[Action item]
Output every record verbatim, and omit each picture.

[Information provided]
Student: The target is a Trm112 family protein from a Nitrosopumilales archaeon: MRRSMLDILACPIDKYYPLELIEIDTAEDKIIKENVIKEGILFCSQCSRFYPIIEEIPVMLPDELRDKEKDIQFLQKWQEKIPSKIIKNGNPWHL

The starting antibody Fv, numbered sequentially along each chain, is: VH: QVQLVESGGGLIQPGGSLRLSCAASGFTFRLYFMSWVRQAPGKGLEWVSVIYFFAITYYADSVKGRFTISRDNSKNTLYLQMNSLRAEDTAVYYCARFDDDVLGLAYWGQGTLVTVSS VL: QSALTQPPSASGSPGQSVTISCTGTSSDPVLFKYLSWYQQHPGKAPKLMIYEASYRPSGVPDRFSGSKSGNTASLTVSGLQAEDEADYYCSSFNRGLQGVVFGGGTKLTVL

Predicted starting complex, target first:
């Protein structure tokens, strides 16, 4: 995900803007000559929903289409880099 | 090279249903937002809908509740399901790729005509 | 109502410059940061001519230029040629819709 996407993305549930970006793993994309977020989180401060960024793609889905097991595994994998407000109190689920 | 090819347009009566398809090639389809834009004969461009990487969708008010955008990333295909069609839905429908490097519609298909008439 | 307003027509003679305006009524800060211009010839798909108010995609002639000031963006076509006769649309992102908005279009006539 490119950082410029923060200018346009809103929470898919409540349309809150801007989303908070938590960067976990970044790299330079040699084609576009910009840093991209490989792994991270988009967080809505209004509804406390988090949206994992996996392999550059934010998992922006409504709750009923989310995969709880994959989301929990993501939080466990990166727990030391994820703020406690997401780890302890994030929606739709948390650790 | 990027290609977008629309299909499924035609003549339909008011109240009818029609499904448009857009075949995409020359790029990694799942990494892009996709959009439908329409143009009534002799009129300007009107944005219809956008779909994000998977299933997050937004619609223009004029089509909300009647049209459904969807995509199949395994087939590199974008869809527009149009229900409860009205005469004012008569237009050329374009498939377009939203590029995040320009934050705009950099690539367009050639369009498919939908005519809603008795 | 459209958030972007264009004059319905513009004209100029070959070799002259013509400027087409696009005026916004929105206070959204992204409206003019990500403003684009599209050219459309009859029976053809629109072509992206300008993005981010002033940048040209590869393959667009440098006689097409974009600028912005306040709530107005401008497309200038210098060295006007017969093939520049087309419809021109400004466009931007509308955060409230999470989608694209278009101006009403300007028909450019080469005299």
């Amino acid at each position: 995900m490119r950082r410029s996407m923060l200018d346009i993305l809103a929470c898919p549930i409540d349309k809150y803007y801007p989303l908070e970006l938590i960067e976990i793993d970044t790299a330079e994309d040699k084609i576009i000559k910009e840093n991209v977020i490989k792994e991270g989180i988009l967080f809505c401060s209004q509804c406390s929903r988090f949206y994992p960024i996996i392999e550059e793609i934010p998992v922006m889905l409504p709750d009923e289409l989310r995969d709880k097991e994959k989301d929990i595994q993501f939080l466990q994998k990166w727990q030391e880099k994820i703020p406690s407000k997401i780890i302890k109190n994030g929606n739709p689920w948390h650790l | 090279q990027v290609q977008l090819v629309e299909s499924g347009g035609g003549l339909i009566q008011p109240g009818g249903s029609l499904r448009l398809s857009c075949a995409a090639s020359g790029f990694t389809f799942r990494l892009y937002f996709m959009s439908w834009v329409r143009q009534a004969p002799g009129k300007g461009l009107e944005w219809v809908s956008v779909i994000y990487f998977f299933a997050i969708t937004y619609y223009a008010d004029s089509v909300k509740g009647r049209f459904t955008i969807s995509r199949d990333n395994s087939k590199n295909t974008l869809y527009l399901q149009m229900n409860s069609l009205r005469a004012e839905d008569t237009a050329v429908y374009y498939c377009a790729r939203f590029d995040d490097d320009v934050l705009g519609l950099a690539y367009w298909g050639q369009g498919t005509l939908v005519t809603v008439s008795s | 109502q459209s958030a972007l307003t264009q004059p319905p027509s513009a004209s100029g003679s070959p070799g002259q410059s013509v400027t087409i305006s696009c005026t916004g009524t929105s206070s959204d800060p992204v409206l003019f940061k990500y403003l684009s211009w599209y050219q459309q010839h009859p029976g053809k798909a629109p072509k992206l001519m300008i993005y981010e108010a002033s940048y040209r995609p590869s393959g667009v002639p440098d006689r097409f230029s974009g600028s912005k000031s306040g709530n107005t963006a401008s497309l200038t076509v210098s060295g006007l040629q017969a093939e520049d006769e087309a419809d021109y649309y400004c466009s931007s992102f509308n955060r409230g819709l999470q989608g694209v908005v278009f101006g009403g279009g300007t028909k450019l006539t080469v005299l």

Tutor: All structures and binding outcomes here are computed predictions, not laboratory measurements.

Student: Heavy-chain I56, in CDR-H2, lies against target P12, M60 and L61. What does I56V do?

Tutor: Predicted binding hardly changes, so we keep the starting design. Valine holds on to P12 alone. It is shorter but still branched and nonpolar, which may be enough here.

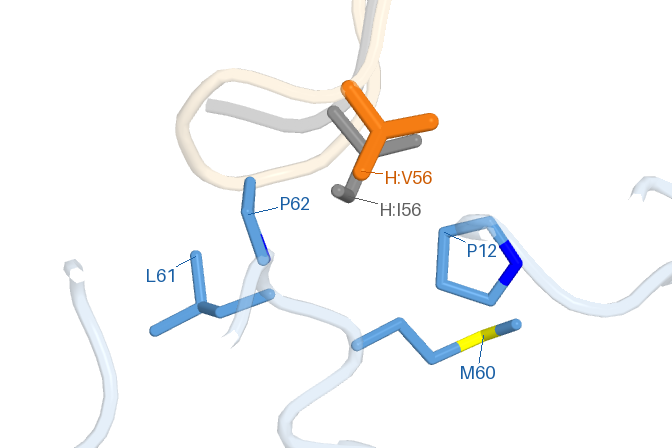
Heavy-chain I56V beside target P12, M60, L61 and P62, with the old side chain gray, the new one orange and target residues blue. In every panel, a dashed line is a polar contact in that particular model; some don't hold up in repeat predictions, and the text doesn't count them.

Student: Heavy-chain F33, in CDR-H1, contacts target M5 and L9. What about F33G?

[Result of the exercise]
Student: The target is a Trm112 family protein from a Nitrosopumilales archaeon: MRRSMLDILACPIDKYYPLELIEIDTAEDKIIKENVIKEGILFCSQCSRFYPIIEEIPVMLPDELRDKEKDIQFLQKWQEKIPSKIIKNGNPWHL

The starting antibody Fv, numbered sequentially along each chain, is: VH: QVQLVESGGGLIQPGGSLRLSCAASGFTFRLYFMSWVRQAPGKGLEWVSVIYFFAITYYADSVKGRFTISRDNSKNTLYLQMNSLRAEDTAVYYCARFDDDVLGLAYWGQGTLVTVSS VL: QSALTQPPSASGSPGQSVTISCTGTSSDPVLFKYLSWYQQHPGKAPKLMIYEASYRPSGVPDRFSGSKSGNTASLTVSGLQAEDEADYYCSSFNRGLQGVVFGGGTKLTVL

Predicted starting complex, target first:
């Protein structure tokens, strides 16, 4: 995900803007000559929903289409880099 | 090279249903937002809908509740399901790729005509 | 109502410059940061001519230029040629819709 996407993305549930970006793993994309977020989180401060960024793609889905097991595994994998407000109190689920 | 090819347009009566398809090639389809834009004969461009990487969708008010955008990333295909069609839905429908490097519609298909008439 | 307003027509003679305006009524800060211009010839798909108010995609002639000031963006076509006769649309992102908005279009006539 490119950082410029923060200018346009809103929470898919409540349309809150801007989303908070938590960067976990970044790299330079040699084609576009910009840093991209490989792994991270988009967080809505209004509804406390988090949206994992996996392999550059934010998992922006409504709750009923989310995969709880994959989301929990993501939080466990990166727990030391994820703020406690997401780890302890994030929606739709948390650790 | 990027290609977008629309299909499924035609003549339909008011109240009818029609499904448009857009075949995409020359790029990694799942990494892009996709959009439908329409143009009534002799009129300007009107944005219809956008779909994000998977299933997050937004619609223009004029089509909300009647049209459904969807995509199949395994087939590199974008869809527009149009229900409860009205005469004012008569237009050329374009498939377009939203590029995040320009934050705009950099690539367009050639369009498919939908005519809603008795 | 459209958030972007264009004059319905513009004209100029070959070799002259013509400027087409696009005026916004929105206070959204992204409206003019990500403003684009599209050219459309009859029976053809629109072509992206300008993005981010002033940048040209590869393959667009440098006689097409974009600028912005306040709530107005401008497309200038210098060295006007017969093939520049087309419809021109400004466009931007509308955060409230999470989608694209278009101006009403300007028909450019080469005299």
């Amino acid at each position: 995900m490119r950082r410029s996407m923060l200018d346009i993305l809103a929470c898919p549930i409540d349309k809150y803007y801007p989303l908070e970006l938590i960067e976990i793993d970044t790299a330079e994309d040699k084609i576009i000559k910009e840093n991209v977020i490989k792994e991270g989180i988009l967080f809505c401060s209004q509804c406390s929903r988090f949206y994992p960024i996996i392999e550059e793609i934010p998992v922006m889905l409504p709750d009923e289409l989310r995969d709880k097991e994959k989301d929990i595994q993501f939080l466990q994998k990166w727990q030391e880099k994820i703020p406690s407000k997401i780890i302890k109190n994030g929606n739709p689920w948390h650790l | 090279q990027v290609q977008l090819v629309e299909s499924g347009g035609g003549l339909i009566q008011p109240g009818g249903s029609l499904r448009l398809s857009c075949a995409a090639s020359g790029f990694t389809f799942r990494l892009y937002f996709m959009s439908w834009v329409r143009q009534a004969p002799g009129k300007g461009l009107e944005w219809v809908s956008v779909i994000y990487f998977f299933a997050i969708t937004y619609y223009a008010d004029s089509v909300k509740g009647r049209f459904t955008i969807s995509r199949d990333n395994s087939k590199n295909t974008l869809y527009l399901q149009m229900n409860s069609l009205r005469a004012e839905d008569t237009a050329v429908y374009y498939c377009a790729r939203f590029d995040d490097d320009v934050l705009g519609l950099a690539y367009w298909g050639q369009g498919t005509l939908v005519t809603v008439s008795s | 109502q459209s958030a972007l307003t264009q004059p319905p027509s513009a004209s100029g003679s070959p070799g002259q410059s013509v400027t087409i305006s696009c005026t916004g009524t929105s206070s959204d800060p992204v409206l003019f940061k990500y403003l684009s211009w599209y050219q459309q010839h009859p029976g053809k798909a629109p072509k992206l001519m300008i993005y981010e108010a002033s940048y040209r995609p590869s393959g667009v002639p440098d006689r097409f230029s974009g600028s912005k000031s306040g709530n107005t963006a401008s497309l200038t076509v210098s060295g006007l040629q017969a093939e520049d006769e087309a419809d021109y649309y400004c466009s931007s992102f509308n955060r409230g819709l999470q989608g694209v908005v278009f101006g009403g279009g300007t028909k450019l006539t080469v005299l």

Tutor: All structures and binding outcomes here are computed predictions, not laboratory measurements.

Student: Heavy-chain I56, in CDR-H2, lies against target P12, M60 and L61. What does I56V do?

Tutor: Predicted binding hardly changes, so we keep the starting design. Valine holds on to P12 alone. It is shorter but still branched and nonpolar, which may be enough here.

Heavy-chain I56V beside target P12, M60, L61 and P62, with the old side chain gray, the new one orange and target residues blue. In every panel, a dashed line is a polar contact in that particular model; some don't hold up in repeat predictions, and the text doesn't count them.

Student: Heavy-chain F33, in CDR-H1, contacts target M5 and L9. What about F33G?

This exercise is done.